The smog had arrived at an unrelentingly grim time for London. The demonic energy of the 1980s had run dry, leaving a town mired in the depths of recession. Alongside daily reports of lay-offs and corruption, national news obsessively gazed backwards, cycling through highlights of the Second World War as each reached its fiftieth anniversary.
Meanwhile, what felt like – but was never called – a war, dragged on, as Irish Republicans attempted to bomb the British out of their centuries-long occupation of Ireland. By the time the smog had cleared on the following Monday, there had been three more IRA attacks on the capital, bringing that year’s total in the city to seventeen. London seemed unable to escape its past: exhausted patriotic mythology clashing with the reality of a post-industrial city living though the fag end of a colonial war.
But that weekend, creeping through the empty spaces of London and the surrounding countryside, were radio waves carrying fragments of the future. Anyone flicking across their FM dial could hear it in the gaps between the BBC and commercial stations – the Friday-to-Sunday broadcasts of a new kind of music, illegally beamed across the city from improvised studios in empty flats, via aerials on tower block rooftops. A unique sound – breakbeats, live spoken vocals, and bass lines. Jungle!
Hertfordshire massive, Dulwich massive, wicked reception in that part of town; Stratford massive, Ilford massive, picking it up good over the east region. Bigging up Antony and Amy, bigging up Nicky, not forgetting Danny … This one goes out to the Capital.
DJs Remarc and Flirt, on Weekend Rush, 104.3FM, 1993
From the ruins of social democracy
All of the youth shall witness the day that Babylon shall fall
Sampled in Splash-Babylon, 1994 (from the film Rockers, 1978)
If the London of jungle music was riven with decay, then the origins of that rot were political.
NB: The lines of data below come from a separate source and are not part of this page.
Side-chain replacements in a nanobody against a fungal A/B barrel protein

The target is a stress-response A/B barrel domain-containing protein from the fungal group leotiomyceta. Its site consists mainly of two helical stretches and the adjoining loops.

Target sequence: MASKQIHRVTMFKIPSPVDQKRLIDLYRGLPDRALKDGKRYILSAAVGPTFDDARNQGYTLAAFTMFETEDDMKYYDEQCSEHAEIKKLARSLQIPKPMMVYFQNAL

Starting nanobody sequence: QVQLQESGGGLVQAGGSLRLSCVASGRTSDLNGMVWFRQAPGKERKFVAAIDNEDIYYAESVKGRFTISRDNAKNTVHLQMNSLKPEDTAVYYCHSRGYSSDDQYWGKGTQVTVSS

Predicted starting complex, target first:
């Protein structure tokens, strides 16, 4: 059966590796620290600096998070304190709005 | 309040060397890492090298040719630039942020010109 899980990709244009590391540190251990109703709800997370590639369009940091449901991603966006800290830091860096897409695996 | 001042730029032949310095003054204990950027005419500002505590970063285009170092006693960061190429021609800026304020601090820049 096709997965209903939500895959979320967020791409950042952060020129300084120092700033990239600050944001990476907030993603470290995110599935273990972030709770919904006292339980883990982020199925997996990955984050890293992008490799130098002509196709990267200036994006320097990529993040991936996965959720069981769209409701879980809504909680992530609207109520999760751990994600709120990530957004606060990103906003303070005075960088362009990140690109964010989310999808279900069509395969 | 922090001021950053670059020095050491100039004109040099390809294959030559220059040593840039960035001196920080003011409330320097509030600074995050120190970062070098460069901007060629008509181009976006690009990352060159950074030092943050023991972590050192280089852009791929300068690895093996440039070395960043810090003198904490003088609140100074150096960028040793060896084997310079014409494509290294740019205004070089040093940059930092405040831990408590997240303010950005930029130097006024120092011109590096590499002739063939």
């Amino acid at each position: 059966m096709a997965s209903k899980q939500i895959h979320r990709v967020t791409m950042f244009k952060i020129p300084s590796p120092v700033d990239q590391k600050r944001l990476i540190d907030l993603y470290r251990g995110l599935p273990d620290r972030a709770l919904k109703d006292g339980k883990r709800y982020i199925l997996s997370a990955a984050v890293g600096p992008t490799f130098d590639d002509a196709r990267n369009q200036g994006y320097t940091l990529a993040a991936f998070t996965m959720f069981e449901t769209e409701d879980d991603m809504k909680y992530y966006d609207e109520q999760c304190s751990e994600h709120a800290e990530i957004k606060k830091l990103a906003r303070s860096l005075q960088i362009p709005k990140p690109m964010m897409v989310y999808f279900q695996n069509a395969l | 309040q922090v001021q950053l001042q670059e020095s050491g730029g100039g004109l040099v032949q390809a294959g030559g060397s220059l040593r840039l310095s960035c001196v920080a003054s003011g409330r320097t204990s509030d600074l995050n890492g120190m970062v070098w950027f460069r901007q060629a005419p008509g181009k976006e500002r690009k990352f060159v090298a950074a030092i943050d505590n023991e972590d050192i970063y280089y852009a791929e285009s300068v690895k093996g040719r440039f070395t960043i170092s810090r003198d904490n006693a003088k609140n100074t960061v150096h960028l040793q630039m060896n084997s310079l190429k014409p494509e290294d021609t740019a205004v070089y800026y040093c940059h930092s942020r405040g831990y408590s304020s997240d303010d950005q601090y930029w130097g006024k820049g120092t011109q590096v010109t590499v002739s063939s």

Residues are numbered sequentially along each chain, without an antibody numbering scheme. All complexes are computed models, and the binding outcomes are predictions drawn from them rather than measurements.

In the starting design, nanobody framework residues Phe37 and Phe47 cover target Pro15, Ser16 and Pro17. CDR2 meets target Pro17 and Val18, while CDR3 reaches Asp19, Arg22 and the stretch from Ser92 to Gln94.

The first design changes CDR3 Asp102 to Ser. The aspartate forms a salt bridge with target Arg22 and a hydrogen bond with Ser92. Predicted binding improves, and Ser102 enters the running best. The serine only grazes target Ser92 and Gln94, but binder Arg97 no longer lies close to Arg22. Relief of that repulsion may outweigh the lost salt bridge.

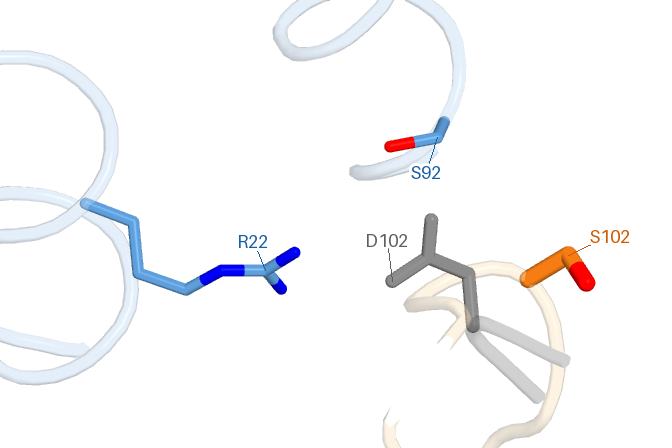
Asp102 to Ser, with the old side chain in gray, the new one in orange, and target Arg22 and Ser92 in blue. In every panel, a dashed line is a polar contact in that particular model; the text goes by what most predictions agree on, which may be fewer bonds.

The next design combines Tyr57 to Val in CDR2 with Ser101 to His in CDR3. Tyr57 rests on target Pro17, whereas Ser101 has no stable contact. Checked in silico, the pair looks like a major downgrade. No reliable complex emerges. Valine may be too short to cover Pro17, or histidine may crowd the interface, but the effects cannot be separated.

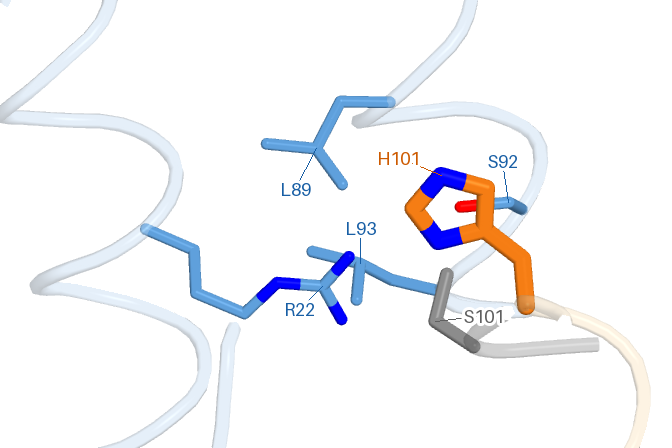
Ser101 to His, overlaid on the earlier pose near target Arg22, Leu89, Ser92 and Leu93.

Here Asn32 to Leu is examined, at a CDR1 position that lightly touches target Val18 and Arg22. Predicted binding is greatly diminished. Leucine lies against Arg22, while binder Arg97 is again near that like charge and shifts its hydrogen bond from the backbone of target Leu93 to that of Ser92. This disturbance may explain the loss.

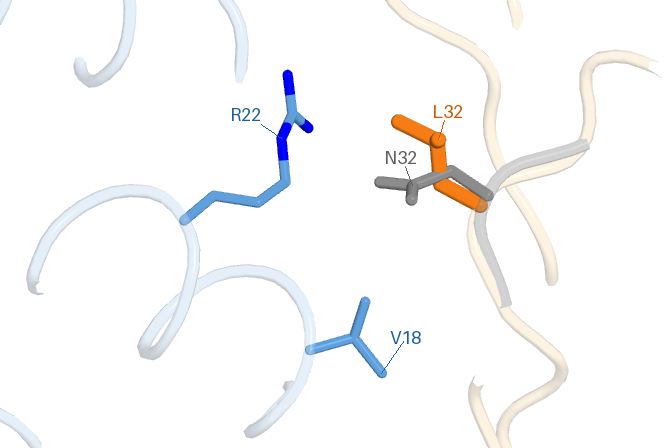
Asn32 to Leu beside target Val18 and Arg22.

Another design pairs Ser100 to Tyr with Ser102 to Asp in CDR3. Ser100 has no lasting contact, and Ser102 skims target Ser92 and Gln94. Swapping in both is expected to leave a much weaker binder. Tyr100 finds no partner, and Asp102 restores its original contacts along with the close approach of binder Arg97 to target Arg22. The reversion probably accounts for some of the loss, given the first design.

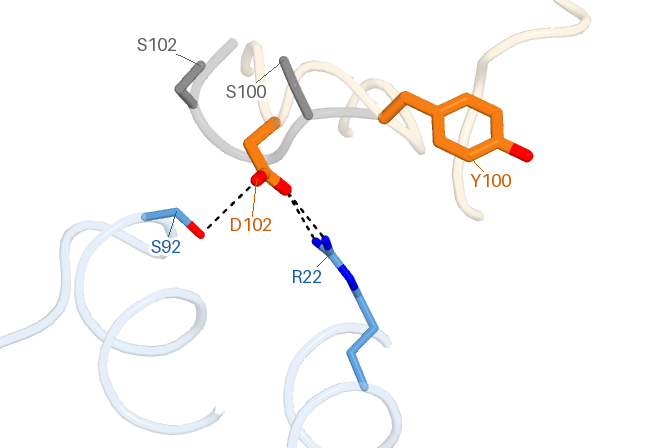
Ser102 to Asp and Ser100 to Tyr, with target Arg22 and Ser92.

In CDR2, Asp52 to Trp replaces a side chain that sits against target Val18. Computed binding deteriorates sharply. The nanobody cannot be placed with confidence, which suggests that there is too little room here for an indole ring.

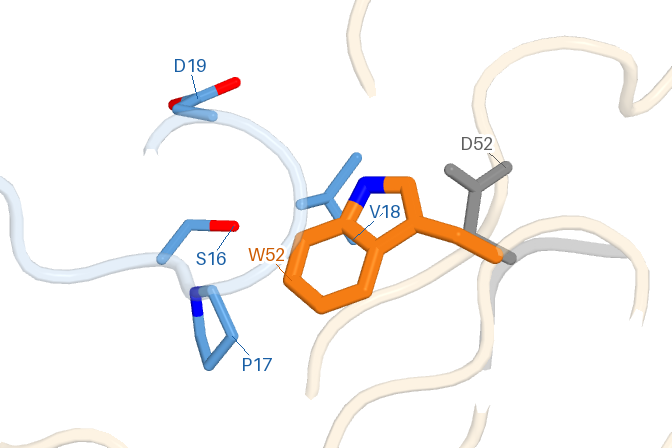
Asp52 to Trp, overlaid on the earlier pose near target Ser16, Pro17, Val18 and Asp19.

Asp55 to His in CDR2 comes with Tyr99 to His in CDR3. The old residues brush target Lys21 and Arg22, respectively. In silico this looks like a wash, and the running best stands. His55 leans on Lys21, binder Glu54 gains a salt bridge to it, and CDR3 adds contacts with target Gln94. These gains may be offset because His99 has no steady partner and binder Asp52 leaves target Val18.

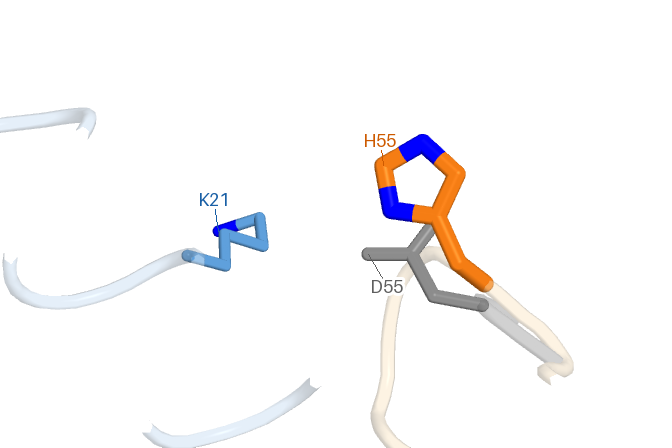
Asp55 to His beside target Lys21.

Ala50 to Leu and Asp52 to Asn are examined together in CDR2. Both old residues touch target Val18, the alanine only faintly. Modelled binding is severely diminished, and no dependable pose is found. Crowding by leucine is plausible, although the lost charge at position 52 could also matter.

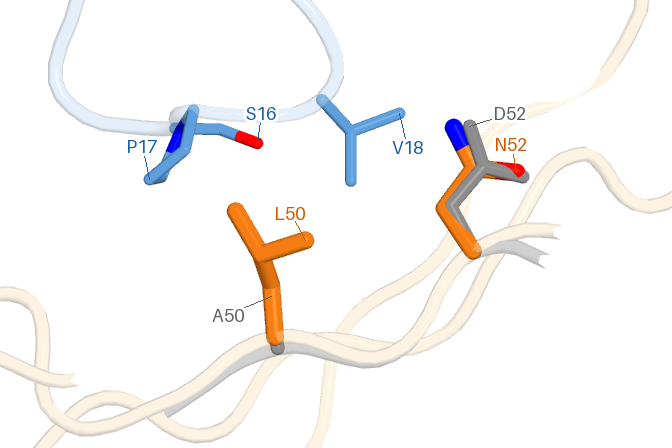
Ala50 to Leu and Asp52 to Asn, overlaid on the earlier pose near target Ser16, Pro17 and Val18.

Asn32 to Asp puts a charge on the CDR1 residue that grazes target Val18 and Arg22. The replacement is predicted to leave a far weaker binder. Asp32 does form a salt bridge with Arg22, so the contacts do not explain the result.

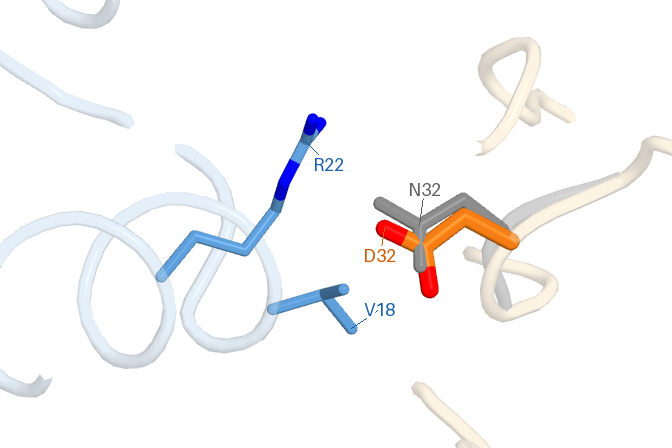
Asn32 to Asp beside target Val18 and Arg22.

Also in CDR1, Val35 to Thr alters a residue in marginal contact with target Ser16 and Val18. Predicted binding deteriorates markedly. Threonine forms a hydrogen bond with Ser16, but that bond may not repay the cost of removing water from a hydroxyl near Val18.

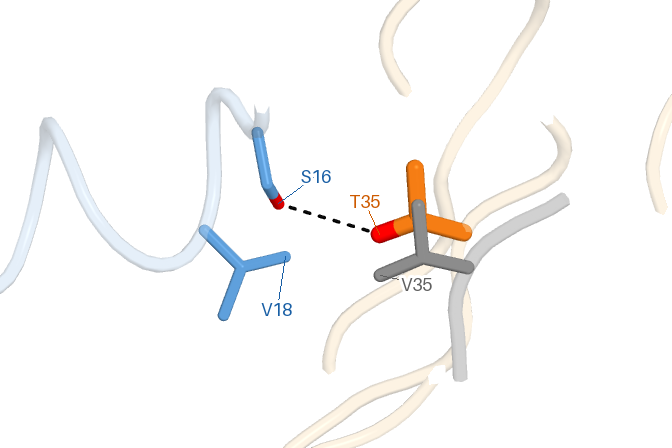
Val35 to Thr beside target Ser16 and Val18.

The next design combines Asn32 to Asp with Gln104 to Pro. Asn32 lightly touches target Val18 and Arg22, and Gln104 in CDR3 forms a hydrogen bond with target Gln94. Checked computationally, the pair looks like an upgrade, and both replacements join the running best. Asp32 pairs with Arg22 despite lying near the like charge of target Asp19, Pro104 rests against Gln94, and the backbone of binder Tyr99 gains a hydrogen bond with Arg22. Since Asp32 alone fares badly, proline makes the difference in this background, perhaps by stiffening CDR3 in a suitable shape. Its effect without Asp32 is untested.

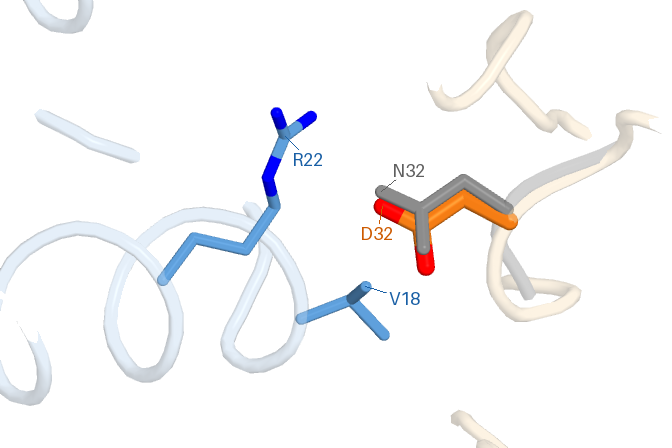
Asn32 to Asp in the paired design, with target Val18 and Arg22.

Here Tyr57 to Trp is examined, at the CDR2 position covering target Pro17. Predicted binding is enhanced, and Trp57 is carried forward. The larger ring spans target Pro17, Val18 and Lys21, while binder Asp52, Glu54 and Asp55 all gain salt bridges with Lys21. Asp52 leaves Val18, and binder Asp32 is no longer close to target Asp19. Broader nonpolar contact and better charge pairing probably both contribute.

Over a decade, Thatcherite politics had eroded the institutions of post-WW2 social democracy, promoting in its place a new economic model based on large scale privatisation of state-owned industries, deregulation of business and finance, reduced state expenditure, all alongside tax cuts for the rich. Skilled industrial jobs were replaced with non-unionised low paid, low-skill service-sector work concentrated in the south east of England. Many of these policies were learnt from Enoch Powell, an ambitious sometime Tory politician who, from the 1960s, had promoted them under the banner of ‘free market economics’, today better known as neoliberalism.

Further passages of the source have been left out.